---------- MATERIAL PROVIDED ----------

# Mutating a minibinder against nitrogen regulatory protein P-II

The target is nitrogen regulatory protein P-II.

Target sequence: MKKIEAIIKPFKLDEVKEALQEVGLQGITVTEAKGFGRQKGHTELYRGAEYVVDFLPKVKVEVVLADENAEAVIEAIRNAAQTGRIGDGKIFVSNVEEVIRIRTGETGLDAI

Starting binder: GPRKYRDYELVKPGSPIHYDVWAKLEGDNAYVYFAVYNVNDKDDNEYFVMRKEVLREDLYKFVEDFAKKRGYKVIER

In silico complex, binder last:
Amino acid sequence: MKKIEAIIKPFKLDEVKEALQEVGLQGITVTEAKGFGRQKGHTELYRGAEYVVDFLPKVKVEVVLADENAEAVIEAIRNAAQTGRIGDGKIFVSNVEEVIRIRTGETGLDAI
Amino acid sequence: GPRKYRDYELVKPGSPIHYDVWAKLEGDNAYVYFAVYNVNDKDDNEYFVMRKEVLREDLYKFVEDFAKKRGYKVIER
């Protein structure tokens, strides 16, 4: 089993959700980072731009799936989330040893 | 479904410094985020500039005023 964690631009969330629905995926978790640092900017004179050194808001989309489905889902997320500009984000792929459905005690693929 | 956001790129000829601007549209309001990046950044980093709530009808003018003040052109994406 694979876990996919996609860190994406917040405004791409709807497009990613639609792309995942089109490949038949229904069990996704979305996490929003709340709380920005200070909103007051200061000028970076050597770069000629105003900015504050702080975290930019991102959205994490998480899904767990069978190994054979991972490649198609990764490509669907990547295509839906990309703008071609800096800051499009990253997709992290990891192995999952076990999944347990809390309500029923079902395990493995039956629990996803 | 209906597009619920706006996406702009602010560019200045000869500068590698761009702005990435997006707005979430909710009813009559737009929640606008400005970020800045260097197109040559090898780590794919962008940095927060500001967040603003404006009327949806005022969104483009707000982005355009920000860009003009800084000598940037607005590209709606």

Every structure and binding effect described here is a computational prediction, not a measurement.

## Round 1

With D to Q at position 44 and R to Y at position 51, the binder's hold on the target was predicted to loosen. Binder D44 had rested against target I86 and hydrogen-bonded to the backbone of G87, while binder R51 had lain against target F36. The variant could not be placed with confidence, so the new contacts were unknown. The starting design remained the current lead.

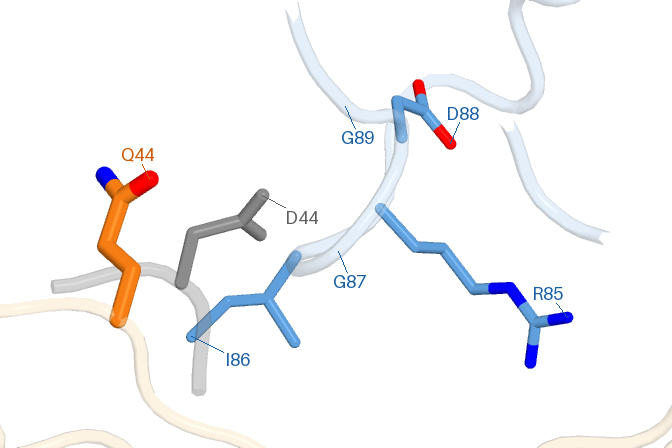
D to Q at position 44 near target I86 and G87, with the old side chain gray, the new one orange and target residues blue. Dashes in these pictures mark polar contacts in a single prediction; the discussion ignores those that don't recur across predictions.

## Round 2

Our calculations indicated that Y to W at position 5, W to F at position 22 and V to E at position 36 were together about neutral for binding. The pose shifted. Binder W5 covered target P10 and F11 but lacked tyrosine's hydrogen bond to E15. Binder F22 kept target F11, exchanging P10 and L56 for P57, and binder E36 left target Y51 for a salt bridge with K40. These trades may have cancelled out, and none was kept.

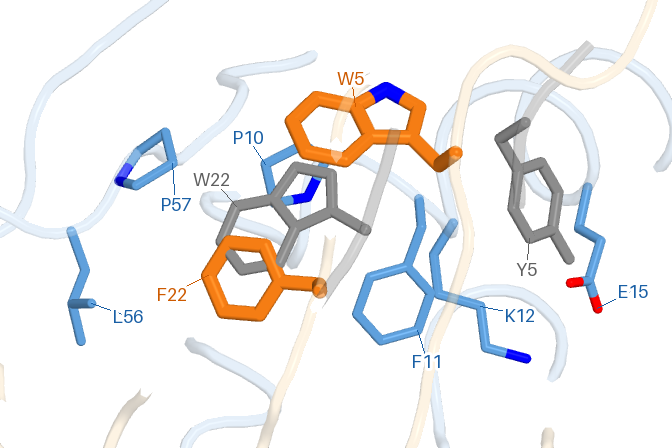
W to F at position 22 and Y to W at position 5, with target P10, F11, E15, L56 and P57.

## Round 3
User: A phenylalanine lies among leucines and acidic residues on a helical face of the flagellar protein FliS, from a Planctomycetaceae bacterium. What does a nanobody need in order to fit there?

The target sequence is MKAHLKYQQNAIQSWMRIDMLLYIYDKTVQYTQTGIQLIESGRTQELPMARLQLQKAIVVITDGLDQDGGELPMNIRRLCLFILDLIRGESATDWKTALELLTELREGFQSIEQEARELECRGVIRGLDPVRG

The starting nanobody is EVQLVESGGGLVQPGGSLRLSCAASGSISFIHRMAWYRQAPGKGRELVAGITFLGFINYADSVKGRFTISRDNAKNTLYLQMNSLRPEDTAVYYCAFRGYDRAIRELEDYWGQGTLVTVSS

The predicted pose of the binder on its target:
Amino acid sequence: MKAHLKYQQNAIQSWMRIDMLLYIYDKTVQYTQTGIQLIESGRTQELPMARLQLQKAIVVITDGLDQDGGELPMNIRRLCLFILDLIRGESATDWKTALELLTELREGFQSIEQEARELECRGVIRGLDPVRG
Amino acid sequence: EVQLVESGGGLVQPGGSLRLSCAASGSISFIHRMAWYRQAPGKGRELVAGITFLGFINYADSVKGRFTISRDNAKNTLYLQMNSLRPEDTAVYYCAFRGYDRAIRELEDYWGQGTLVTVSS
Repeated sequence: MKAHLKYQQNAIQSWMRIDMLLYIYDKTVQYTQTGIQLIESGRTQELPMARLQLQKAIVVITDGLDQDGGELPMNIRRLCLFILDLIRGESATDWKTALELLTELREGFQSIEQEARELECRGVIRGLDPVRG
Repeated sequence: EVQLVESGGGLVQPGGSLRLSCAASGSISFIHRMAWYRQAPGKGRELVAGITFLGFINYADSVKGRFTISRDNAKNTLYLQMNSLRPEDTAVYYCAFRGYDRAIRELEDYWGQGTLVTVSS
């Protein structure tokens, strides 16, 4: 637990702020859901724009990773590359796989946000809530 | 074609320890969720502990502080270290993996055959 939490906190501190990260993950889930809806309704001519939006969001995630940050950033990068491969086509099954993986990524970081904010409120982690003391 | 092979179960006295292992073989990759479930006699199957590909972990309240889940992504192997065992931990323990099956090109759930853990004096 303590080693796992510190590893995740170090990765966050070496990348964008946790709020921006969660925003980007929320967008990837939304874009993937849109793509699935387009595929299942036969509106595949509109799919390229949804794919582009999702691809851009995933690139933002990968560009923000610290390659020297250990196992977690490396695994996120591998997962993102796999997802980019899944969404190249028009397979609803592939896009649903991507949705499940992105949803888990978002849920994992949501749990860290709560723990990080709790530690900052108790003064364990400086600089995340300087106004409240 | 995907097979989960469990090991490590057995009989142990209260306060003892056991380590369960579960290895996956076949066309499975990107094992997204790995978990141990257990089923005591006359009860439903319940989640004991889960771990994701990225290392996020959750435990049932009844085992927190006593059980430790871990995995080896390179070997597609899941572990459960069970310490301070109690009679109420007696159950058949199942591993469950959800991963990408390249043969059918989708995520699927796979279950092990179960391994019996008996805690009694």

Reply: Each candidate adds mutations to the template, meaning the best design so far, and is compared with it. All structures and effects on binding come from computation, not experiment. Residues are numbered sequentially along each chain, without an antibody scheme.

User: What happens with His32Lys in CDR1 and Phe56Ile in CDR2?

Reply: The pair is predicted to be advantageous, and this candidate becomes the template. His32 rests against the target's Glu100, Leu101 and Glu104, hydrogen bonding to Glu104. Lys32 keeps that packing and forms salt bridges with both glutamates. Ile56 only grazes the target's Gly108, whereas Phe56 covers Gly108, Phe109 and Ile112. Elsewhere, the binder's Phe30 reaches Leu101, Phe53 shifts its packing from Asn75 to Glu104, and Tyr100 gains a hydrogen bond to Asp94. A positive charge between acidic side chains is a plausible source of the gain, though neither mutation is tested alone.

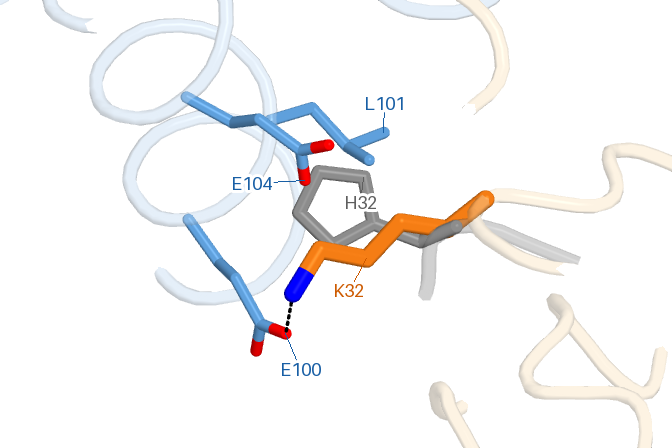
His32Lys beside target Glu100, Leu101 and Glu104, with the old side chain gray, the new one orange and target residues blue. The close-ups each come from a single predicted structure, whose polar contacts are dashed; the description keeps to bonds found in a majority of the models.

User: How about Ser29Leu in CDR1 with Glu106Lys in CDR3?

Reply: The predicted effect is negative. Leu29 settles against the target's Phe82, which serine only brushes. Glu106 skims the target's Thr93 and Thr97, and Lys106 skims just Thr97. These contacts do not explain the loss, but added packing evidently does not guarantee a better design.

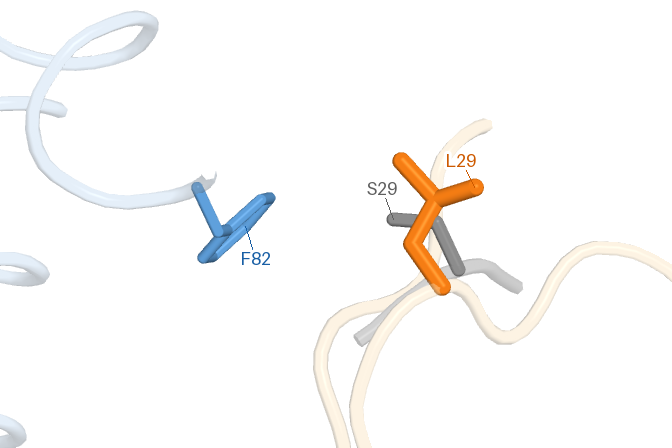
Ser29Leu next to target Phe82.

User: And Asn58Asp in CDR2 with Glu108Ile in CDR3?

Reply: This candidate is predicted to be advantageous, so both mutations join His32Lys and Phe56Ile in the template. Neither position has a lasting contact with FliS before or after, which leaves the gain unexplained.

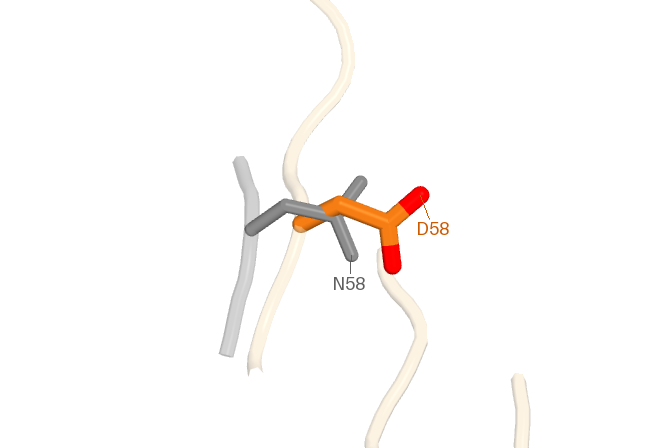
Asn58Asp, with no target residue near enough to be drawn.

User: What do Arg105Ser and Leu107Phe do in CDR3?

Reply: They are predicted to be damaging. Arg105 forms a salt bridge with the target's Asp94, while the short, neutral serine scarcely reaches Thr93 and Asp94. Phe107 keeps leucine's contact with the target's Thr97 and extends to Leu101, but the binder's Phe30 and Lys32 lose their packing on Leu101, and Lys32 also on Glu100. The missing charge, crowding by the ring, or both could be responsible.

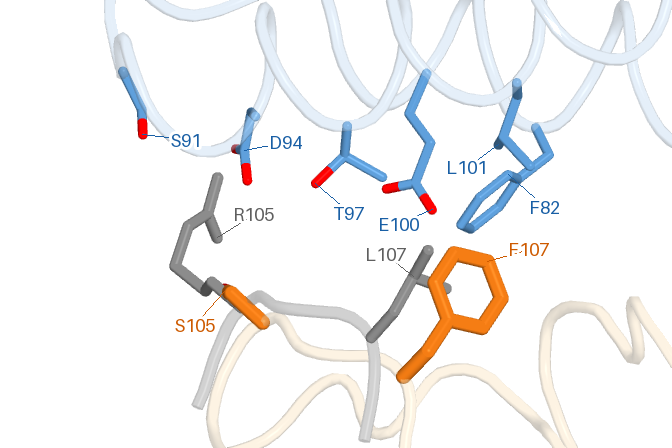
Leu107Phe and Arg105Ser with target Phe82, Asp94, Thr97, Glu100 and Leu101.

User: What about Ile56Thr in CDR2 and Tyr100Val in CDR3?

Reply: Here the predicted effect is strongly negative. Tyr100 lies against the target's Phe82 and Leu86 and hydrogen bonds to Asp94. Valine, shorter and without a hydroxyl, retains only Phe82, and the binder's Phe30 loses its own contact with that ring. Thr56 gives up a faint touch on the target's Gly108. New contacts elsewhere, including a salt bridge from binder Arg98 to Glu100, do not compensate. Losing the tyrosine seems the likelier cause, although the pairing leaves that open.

----------

▶ HOW TO COMPLETE THIS TASK: Which lines of the entries above contain the word "sequence"? Copy each of them.

▶ ANSWER SECTION:
Target sequence: MKKIEAIIKPFKLDEVKEALQEVGLQGITVTEAKGFGRQKGHTELYRGAEYVVDFLPKVKVEVVLADENAEAVIEAIRNAAQTGRIGDGKIFVSNVEEVIRIRTGETGLDAI
Amino acid sequence: MKKIEAIIKPFKLDEVKEALQEVGLQGITVTEAKGFGRQKGHTELYRGAEYVVDFLPKVKVEVVLADENAEAVIEAIRNAAQTGRIGDGKIFVSNVEEVIRIRTGETGLDAI
Amino acid sequence: GPRKYRDYELVKPGSPIHYDVWAKLEGDNAYVYFAVYNVNDKDDNEYFVMRKEVLREDLYKFVEDFAKKRGYKVIER
The target sequence is MKAHLKYQQNAIQSWMRIDMLLYIYDKTVQYTQTGIQLIESGRTQELPMARLQLQKAIVVITDGLDQDGGELPMNIRRLCLFILDLIRGESATDWKTALELLTELREGFQSIEQEARELECRGVIRGLDPVRG
Amino acid sequence: MKAHLKYQQNAIQSWMRIDMLLYIYDKTVQYTQTGIQLIESGRTQELPMARLQLQKAIVVITDGLDQDGGELPMNIRRLCLFILDLIRGESATDWKTALELLTELREGFQSIEQEARELECRGVIRGLDPVRG
Amino acid sequence: EVQLVESGGGLVQPGGSLRLSCAASGSISFIHRMAWYRQAPGKGRELVAGITFLGFINYADSVKGRFTISRDNAKNTLYLQMNSLRPEDTAVYYCAFRGYDRAIRELEDYWGQGTLVTVSS
Repeated sequence: MKAHLKYQQNAIQSWMRIDMLLYIYDKTVQYTQTGIQLIESGRTQELPMARLQLQKAIVVITDGLDQDGGELPMNIRRLCLFILDLIRGESATDWKTALELLTELREGFQSIEQEARELECRGVIRGLDPVRG
Repeated sequence: EVQLVESGGGLVQPGGSLRLSCAASGSISFIHRMAWYRQAPGKGRELVAGITFLGFINYADSVKGRFTISRDNAKNTLYLQMNSLRPEDTAVYYCAFRGYDRAIRELEDYWGQGTLVTVSS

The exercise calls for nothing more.